Adjustment of the cutting clearances as provided by the present invention can be effected with precision. For example, it may be desirable that the cutting clearances on both the suction side and drive side of the impeller 26, as previously described, are set at 0.010 inch. Therefore, the adjustment screws 62, 80 may be structured with a visible indicia that represents a defined measurement of axial movement so that movement of the adjustment screws 62, 80 achieve the desired amount of axial adjustment. For example, the adjustment screws 62, 80 are illustrated as having hex heads, and the hex heads of the screws may be manufactured so that each flat surface of the head represents a revolution of the screw sufficient to achieve a 0.010 inch adjustment.
Thus, when axial adjustment of the cutting clearances is required, the attachment screws 66 and 88, respectively, are loosened. The adjustment screw 62 is turned in the manner previously described until the impeller 26 contacts the chopper plate 40. The position of the hex head of the adjustment screw 62 is noted and then rotated back by one flat of the head, which adjusts the impeller 26 away from the chopper plate 40 by 0.010 inch. The attachment screw 66 is then secured as previously described. Similarly, the adjustment screw 80 of the second adjustment apparatus 78 is turned until the back plate 28 contacts the impeller 26. The position of the hex head of the adjustment screw 80 is noted and then turned by one flat of the head to adjust the back plate 28 away from the impeller 26 by 0.010 inch. The attachment screw 88 is then tightened to secure the back plate 28 in position. Again, the described adjustment amount of 0.010 inch is by way of example only and other adjustment measurements, as well as adjustment calibration means, may be employed with the invention.
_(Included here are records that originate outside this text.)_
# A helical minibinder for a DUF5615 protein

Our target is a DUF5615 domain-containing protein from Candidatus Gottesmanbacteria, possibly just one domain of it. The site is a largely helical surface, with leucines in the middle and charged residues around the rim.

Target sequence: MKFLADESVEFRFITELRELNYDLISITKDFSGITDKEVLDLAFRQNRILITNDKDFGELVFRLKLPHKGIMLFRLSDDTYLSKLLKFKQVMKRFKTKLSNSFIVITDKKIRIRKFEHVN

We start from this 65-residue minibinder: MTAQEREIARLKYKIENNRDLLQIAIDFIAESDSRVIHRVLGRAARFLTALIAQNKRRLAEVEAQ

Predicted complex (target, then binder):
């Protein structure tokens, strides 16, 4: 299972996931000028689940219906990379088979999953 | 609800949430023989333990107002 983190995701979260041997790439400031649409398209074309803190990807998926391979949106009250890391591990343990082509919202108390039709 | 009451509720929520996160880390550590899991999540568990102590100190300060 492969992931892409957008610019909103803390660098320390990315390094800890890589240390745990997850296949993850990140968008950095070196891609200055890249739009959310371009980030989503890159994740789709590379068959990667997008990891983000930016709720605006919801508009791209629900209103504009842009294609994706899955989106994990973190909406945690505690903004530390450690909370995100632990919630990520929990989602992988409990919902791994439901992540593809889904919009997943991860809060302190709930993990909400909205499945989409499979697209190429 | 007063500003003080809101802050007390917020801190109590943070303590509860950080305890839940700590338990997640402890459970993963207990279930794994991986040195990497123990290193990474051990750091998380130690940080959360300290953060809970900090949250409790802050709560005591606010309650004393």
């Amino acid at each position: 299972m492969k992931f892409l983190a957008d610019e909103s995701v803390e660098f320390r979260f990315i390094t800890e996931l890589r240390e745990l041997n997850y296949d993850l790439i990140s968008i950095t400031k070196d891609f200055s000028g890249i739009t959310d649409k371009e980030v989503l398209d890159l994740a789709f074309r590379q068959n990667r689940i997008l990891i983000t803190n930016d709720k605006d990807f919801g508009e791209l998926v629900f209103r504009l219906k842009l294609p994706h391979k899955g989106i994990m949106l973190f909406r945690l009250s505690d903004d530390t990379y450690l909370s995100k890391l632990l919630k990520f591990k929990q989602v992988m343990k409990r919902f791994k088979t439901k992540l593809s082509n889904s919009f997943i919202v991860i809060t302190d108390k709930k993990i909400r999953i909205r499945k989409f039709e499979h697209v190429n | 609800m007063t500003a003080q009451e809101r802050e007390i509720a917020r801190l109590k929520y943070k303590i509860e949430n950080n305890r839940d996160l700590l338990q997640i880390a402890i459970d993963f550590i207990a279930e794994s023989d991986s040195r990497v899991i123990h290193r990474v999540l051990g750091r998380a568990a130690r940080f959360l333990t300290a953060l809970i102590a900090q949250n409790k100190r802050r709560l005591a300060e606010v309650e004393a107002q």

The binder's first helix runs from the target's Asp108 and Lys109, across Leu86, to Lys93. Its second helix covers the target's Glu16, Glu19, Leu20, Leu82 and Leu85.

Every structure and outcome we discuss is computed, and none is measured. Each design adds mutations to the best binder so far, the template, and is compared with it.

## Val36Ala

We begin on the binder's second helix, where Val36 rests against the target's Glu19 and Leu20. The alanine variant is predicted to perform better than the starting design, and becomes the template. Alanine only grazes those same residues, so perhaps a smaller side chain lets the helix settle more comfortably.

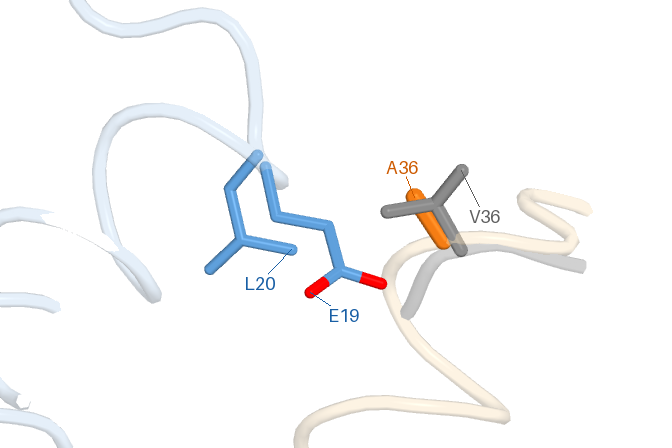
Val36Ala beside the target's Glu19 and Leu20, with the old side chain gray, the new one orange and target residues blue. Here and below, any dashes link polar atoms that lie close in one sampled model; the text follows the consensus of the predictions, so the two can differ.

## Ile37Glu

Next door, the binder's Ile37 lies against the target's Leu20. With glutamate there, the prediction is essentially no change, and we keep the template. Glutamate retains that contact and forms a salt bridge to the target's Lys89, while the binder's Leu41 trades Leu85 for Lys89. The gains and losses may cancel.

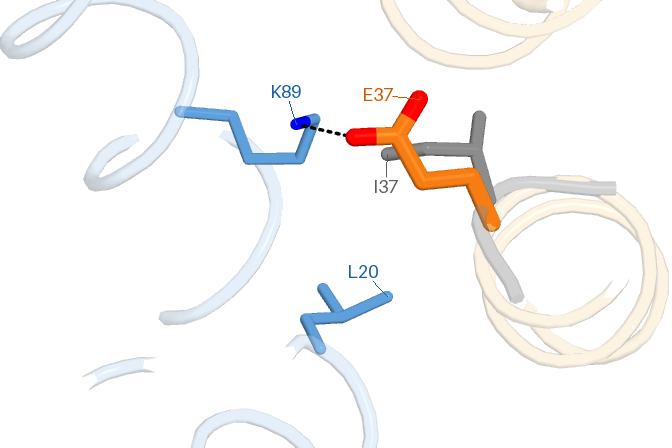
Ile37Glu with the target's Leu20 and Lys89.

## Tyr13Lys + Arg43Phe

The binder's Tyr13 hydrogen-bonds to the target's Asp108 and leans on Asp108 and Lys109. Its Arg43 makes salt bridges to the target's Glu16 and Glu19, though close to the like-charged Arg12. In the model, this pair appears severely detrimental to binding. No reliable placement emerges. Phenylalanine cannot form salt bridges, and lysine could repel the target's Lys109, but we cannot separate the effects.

While it may be preferred to effect adjustment of the impeller and the back plate in the manner described while the pump is not in active operation or use (i.e., not pumping fluid), the present invention allows the necessary adjustments to be made while the pump is in operation. Consequently, the present invention provides an improved means of adjusting the cutting parts of the pump as compared with known adjustment means.
The adjustment apparatus of the present invention is described herein with respect to a centrifugal pump of the chopper type and is particularly suited for such pumps. However, the adjustment apparatus of the present invention may be adapted for use in other types or configurations of centrifugal pumps where axial adjustment of the impeller relative to suction side and drive side elements of the pump casing are required. Thus, reference herein to particular details of the pump and the structure of the adjustment, apparatus of the invention are by way of example, and not by way of limitation.